The follow-up guidelines vary based on the actual diagnosis and the time that has elapsed since completing radiotherapy. In general, for almost all patients, it is common practice to evaluate patients approximately 1 month after completing radiotherapy to ensure that any acute or immediate side effects have resolved. Thereafter, the frequency of follow-up varies based on several parameters. For example, for benign tumors such as meningioma, vestibular schwannoma, etc., it is not uncommon to see the patient at 6 monthly intervals for the first year, with MR imaging and then annually thereafter. For patients with low gradeglioma, the initial follow-up is a little more frequent, such as every 4 months or so but is then progressively lengthened.
For malignant tumors, the opposite is true, in that the follow-up is more rigorous and more frequent. For example, for patients with brain metastases treated with radiosurgery alone, the initial imaging and follow-up is frequent, such as for example at months 1, 3, 6, etc, and the reason for this is to identify any new lesions that may develop as a consequence of withholding whole brain radiotherapy. For patients with malignant glioma, such as glioblastoma, the follow-up and imaging is often co-ordinated with the chemotherapy doctor (medical or neuro-oncologist), and typically occurs every 2 to 3 months to follow things like tumor response, pseudoprogression, tumor progression, etc. These follow-up visits are also important for the purposes of tapering steroids, adjusting the doses of seizure medications, etc. In patients treated with mostly a palliative intent, the follow-up visits are minimized to reduce the burden on the patient, and visits and imaging is often performed on an “as needed” basis.

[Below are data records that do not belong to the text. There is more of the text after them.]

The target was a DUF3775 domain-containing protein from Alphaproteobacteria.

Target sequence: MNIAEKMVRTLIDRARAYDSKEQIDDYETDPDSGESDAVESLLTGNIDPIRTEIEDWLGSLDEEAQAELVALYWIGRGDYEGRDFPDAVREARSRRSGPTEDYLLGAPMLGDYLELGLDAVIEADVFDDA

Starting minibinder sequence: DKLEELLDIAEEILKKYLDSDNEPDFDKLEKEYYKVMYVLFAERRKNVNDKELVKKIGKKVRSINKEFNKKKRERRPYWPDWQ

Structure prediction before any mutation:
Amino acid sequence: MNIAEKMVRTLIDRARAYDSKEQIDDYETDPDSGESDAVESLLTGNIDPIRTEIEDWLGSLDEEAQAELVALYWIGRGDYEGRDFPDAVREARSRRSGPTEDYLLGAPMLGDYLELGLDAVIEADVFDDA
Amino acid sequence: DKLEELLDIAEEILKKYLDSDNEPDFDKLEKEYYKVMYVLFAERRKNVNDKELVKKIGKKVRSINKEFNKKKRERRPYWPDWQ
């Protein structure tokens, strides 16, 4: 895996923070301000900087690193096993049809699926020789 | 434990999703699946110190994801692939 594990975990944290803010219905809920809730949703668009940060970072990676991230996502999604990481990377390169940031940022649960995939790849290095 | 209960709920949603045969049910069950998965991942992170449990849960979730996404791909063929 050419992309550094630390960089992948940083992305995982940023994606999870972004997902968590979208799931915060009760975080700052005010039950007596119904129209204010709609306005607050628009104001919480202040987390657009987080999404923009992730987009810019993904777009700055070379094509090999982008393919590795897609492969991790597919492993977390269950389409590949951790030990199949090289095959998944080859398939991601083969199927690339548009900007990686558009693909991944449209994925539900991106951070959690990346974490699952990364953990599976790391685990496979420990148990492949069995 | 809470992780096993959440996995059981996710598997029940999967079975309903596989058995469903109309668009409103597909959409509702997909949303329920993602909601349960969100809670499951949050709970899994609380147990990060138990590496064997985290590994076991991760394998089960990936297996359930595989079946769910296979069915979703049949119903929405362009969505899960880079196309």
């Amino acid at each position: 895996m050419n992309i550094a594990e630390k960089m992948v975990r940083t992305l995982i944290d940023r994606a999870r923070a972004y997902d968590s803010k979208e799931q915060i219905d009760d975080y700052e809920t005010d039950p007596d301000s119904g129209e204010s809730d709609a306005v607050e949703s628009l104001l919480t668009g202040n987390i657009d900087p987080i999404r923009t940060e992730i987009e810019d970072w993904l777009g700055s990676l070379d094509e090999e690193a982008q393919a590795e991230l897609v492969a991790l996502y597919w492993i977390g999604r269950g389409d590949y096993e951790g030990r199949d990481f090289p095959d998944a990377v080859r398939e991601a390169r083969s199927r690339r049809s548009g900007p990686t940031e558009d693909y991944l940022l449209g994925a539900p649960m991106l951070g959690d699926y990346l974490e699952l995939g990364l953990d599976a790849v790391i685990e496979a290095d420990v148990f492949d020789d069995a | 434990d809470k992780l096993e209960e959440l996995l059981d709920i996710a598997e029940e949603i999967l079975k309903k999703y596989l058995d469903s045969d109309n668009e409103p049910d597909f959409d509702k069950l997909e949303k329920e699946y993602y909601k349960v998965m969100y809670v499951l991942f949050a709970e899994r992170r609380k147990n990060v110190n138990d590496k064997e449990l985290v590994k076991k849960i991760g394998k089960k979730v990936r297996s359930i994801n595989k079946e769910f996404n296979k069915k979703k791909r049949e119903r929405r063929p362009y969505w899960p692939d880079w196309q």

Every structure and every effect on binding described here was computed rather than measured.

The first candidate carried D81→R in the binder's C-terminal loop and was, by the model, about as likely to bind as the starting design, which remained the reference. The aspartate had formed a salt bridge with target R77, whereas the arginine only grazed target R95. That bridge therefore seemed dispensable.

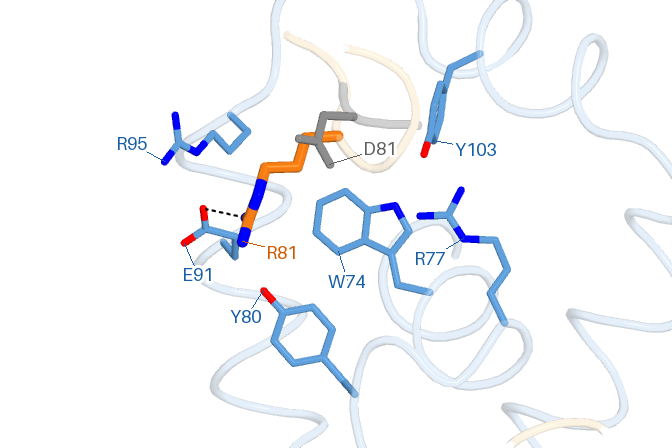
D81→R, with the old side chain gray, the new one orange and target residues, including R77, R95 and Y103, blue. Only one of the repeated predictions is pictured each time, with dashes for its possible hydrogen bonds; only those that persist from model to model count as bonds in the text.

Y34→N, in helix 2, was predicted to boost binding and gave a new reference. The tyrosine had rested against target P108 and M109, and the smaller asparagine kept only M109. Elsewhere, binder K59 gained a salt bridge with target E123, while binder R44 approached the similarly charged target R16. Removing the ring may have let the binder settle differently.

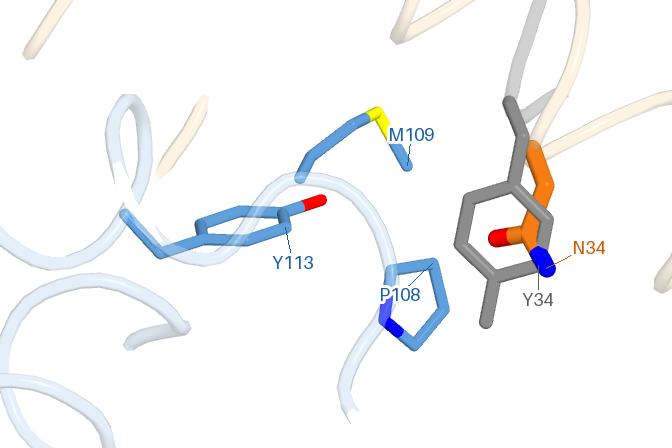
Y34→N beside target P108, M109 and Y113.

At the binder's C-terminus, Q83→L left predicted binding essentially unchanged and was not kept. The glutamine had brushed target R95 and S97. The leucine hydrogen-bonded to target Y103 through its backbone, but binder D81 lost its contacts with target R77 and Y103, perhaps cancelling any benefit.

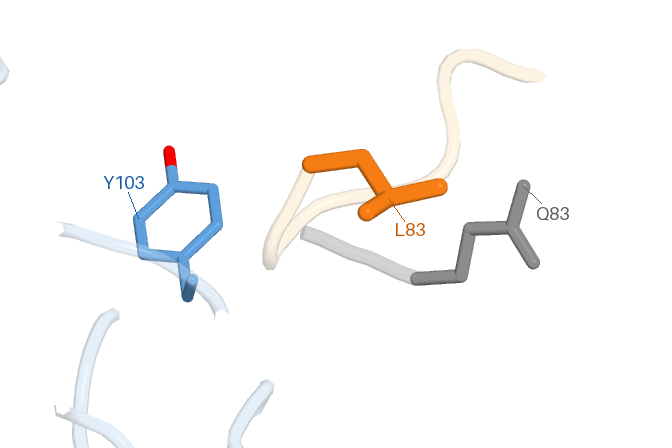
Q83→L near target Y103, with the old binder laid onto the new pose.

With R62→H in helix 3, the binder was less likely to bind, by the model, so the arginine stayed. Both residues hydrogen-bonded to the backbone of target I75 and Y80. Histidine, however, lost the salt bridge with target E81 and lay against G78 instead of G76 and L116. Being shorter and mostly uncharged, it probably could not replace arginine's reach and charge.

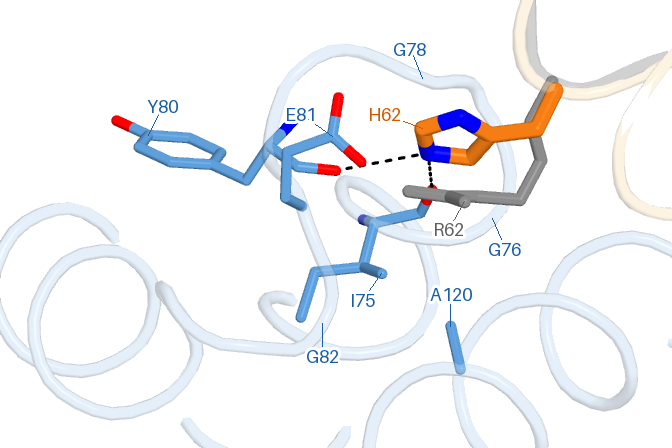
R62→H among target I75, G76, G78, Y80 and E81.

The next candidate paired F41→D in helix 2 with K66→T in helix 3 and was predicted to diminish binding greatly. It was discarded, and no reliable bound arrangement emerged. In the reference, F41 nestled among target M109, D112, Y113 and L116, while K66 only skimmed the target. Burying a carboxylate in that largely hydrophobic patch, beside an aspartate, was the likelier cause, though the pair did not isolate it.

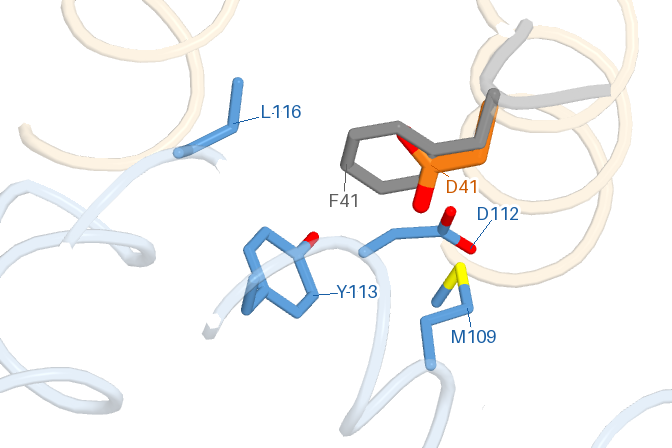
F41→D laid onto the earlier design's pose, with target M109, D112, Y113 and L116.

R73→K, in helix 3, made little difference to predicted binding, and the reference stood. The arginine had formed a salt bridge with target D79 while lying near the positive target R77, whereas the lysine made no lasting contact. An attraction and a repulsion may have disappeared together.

A corollary question is when do you stop following? There are no good guidelines for this part of the question, since this is not a question that has been studied prospectively; for patients with benign tumors, some physicians stop imaging (and sometimes follow-up) after 5 years, but relapses/recurrences have been described 15 years and beyond, and so there is no categorical answer for this. For patients who decline because their disease is progressing, and if no further therapeutic options are available, frequent visits and scans may only increase the burden on the patients, and this should be wisely considered.